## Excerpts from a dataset
- Opening Delimiter -
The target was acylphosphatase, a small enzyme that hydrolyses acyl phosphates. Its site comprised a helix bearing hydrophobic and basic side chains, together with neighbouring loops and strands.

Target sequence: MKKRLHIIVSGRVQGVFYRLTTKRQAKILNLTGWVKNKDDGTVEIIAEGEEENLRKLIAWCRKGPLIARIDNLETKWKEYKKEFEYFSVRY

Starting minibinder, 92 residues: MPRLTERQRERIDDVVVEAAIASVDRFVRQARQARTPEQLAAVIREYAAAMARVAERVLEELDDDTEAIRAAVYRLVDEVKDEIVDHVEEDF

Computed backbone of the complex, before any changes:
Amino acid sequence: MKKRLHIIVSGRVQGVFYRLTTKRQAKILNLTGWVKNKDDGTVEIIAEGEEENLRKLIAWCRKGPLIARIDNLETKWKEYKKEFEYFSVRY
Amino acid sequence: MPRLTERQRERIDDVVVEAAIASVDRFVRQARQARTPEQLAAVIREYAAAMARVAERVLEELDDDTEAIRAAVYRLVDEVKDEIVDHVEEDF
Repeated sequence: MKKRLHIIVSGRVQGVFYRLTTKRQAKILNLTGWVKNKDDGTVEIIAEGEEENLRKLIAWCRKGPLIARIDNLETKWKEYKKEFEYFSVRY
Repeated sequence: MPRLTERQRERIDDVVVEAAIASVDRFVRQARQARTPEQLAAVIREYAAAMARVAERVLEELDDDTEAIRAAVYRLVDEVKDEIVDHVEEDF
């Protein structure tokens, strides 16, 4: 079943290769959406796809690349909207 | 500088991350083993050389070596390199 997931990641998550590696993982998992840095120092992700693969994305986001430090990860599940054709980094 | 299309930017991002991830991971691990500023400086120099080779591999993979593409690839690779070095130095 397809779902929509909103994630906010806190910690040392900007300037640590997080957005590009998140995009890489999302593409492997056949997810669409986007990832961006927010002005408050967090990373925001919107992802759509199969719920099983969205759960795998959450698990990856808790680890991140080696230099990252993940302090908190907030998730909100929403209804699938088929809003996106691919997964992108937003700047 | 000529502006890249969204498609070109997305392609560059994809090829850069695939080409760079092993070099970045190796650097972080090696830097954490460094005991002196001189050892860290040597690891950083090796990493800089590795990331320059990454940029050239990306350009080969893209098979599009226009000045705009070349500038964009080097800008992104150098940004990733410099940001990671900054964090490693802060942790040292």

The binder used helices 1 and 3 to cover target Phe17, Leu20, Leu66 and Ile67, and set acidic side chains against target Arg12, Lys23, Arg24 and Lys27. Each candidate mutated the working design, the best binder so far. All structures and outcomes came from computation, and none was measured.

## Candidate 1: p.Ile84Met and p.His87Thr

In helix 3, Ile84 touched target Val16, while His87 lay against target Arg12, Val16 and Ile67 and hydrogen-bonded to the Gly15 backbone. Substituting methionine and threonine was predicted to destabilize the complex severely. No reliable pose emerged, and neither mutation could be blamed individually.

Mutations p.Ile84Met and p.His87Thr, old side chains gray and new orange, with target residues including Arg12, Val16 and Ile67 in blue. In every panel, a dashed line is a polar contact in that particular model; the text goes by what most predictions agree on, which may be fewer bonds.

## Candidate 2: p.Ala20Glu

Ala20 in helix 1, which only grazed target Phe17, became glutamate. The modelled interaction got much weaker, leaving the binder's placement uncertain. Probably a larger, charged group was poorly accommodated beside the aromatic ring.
- Closing Delimiter -
## Aim of the exercise
Your answer should be the lines of the records that hold the string "against".

## Response to this task
The binder used helices 1 and 3 to cover target Phe17, Leu20, Leu66 and Ile67, and set acidic side chains against target Arg12, Lys23, Arg24 and Lys27. Each candidate mutated the working design, the best binder so far. All structures and outcomes came from computation, and none was measured.
In helix 3, Ile84 touched target Val16, while His87 lay against target Arg12, Val16 and Ile67 and hydrogen-bonded to the Gly15 backbone. Substituting methionine and threonine was predicted to destabilize the complex severely. No reliable pose emerged, and neither mutation could be blamed individually.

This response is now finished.